Mia Dolan (Emma Stone) has been in Los Angeles for the last six years. She has been dreaming of acting for a far longer time. Yet, in La La Land, she finds herself auditioning for the same bit parts repeatedly. She disappears into a sea of other women with the same goals and the same dreams. Mia Dolan has been in Los Angeles for the last six years, and the closest she has come to Hollywood is that she works as a barista on the Warner Brothers lot.
Sebastian Wilder (Ryan Gosling) is a pianist with a love affair for classic jazz. He dreams of opening his own club in the vein of Bud Powell and Thelonious Monk, where he is unrestricted in the music he is able to play. Until then, he lives in a bare-bones apartment, dodging bills and playing mind-numbing holiday sets in a restaurant.
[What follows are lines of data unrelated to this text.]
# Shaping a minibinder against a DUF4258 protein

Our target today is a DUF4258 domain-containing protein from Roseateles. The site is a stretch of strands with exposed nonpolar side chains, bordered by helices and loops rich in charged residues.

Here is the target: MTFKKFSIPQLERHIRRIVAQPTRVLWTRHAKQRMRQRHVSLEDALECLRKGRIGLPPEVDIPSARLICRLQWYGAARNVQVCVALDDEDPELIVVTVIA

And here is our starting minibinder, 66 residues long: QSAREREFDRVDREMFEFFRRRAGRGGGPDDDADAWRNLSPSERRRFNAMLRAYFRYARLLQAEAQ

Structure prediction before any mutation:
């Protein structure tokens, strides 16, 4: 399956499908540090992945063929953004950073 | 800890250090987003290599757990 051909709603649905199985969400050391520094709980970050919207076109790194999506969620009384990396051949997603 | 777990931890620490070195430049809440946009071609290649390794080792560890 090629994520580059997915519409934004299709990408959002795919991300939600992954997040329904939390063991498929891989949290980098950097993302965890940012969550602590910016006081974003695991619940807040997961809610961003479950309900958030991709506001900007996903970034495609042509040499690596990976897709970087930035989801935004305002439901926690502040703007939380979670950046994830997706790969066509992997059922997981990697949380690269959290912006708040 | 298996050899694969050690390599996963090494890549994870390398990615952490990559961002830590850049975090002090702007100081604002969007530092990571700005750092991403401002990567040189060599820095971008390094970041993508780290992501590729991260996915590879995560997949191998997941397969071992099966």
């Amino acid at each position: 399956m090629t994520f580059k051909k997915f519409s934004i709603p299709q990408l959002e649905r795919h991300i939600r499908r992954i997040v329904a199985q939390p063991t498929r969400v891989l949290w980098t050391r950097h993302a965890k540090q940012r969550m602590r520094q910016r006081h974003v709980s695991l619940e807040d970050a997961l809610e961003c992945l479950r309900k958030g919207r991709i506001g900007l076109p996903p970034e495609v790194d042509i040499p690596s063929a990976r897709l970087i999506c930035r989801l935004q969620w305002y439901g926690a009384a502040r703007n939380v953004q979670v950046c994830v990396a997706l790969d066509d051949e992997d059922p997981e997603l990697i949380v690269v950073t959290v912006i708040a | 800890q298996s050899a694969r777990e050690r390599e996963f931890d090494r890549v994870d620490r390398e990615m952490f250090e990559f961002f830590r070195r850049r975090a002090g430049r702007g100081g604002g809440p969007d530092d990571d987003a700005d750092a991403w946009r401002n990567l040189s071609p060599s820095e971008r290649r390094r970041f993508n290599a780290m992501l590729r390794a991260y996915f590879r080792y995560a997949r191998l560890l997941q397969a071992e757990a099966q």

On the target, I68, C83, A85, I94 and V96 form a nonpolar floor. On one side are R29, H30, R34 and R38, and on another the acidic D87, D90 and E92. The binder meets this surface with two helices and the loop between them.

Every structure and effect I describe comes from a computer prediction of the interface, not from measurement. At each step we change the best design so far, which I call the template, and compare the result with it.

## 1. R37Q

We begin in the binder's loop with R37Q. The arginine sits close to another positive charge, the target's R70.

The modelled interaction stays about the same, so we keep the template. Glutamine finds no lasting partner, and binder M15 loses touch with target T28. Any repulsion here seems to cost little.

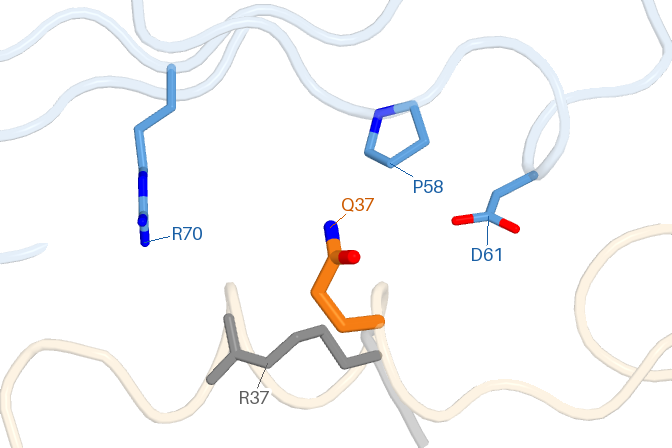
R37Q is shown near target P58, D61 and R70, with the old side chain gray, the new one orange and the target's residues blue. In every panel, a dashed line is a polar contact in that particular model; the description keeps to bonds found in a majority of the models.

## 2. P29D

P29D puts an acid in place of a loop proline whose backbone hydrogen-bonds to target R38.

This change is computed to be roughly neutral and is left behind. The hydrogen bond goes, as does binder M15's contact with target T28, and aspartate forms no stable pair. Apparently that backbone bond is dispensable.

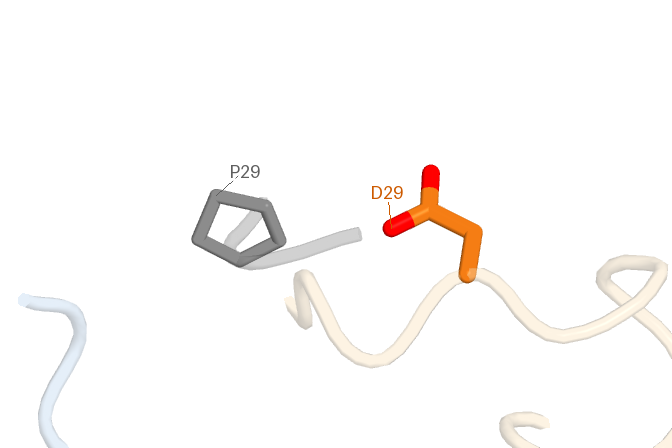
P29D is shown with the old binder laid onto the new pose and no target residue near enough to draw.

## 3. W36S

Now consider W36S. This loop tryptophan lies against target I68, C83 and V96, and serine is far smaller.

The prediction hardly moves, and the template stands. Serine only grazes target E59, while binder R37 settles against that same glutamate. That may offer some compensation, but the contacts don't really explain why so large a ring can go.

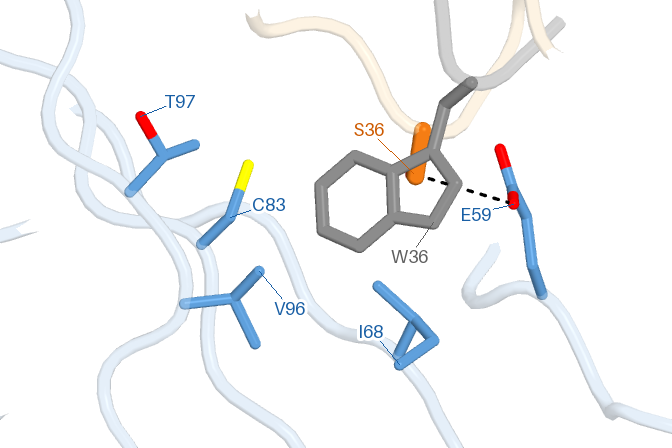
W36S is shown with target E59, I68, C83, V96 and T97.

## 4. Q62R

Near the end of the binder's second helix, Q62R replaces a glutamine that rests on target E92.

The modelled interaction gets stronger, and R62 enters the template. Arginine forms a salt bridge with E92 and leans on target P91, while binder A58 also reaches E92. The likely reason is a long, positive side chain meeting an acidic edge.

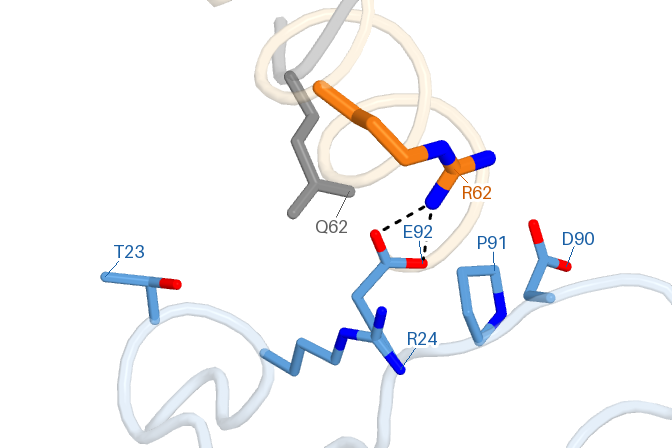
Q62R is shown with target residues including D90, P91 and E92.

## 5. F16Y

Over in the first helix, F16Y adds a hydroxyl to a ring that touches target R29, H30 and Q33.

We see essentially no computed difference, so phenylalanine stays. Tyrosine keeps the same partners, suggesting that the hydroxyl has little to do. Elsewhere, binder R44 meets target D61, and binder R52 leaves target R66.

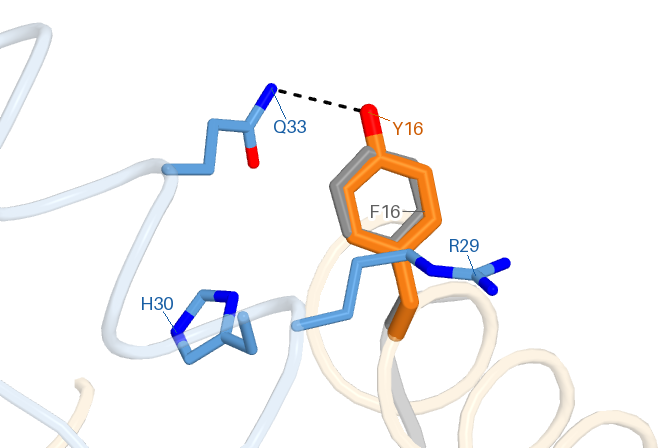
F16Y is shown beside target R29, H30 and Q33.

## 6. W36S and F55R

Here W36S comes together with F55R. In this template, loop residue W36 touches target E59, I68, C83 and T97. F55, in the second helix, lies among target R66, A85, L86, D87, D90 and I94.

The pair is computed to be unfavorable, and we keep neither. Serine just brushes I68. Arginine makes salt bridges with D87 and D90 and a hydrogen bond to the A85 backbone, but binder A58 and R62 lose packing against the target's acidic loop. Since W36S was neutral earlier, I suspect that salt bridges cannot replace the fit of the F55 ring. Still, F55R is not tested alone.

Neither of these characters are happy where they are. They define themselves by their success in their fields, and therein lies their core; they wish to be artists of high stature. Where La La Land differs from other features is how their relationship bears upon their success as artists. The drive to push themselves beyond the limits of the world that tells them no is comparable to insanity. They wrestle with compromising either their dreams or their relationships in order to find their happiness. It is an undeniable fact that these individuals have force of will; they will bend and break everything around them if it gets them to where they want to be. The conflict in this film is that they do not know compromise.
It is very simple: they wish to be great. Just like Andrew in Whiplash, they are willing to push beyond what is healthy or sane in order to become ‘great’. The recurring theme that Damien Chazelle hits upon in his works is how toxic this pursuance is. If one is willing to break everything in their path to succeed, what happens when the thing in their path is the person they love? It would be easy if the unstoppable force met the immovable object. It would be easy if they were forced to a standstill and either was willing to compromise, but Chazelle puts it clearly that it will never be easy.
Justin Hurwitz, another veteran of Whiplash, executes the music of La La Land magically. The fusion of jazz with a choreographed musical seems impossible at first. The former is an impulsive and improvisational style. A musical, however, is carefully rehearsed and precise. The combination, by all assumptions, should not work. Yet the common theme with assumptions is how frequently they can be wrong. The ability of jazz to shift completely free-form has an almost inexplicable synergy with how characters behave in a musical. Of course a musical is like jazz; different characters break into their own songs at a whim and they push and pull against each other. As Sebastian puts it, “it’s conflict and it’s compromise, and it’s very, very exciting!”
What works so well for the songs is how little editing they’ve been put through in the mixing booth. The audience cannot find the traditional hallmarks of studio sound editing. None of the actors have been dubbed over, but rather their natural voices have been embraced. Live recordings of the two leads on the set represent some of the best pieces of the film. Sebastian and Mia feel real because they aren’t perfect singers, but are just people who happen to exist within a musical. Emma Stone as Mia Dolan is one of the most compelling performances this year.
La La Land is an emotional tribute to the fools who dream. It is a work of absolute beauty that leaves the audience speechless as the players dance amongst the stars. If the audience cannot sing the film’s praises, it is because the ending has forced them to tears and they are without words. La La Land is a film that is beyond compare in this season; Damien Chazelle bats two for two.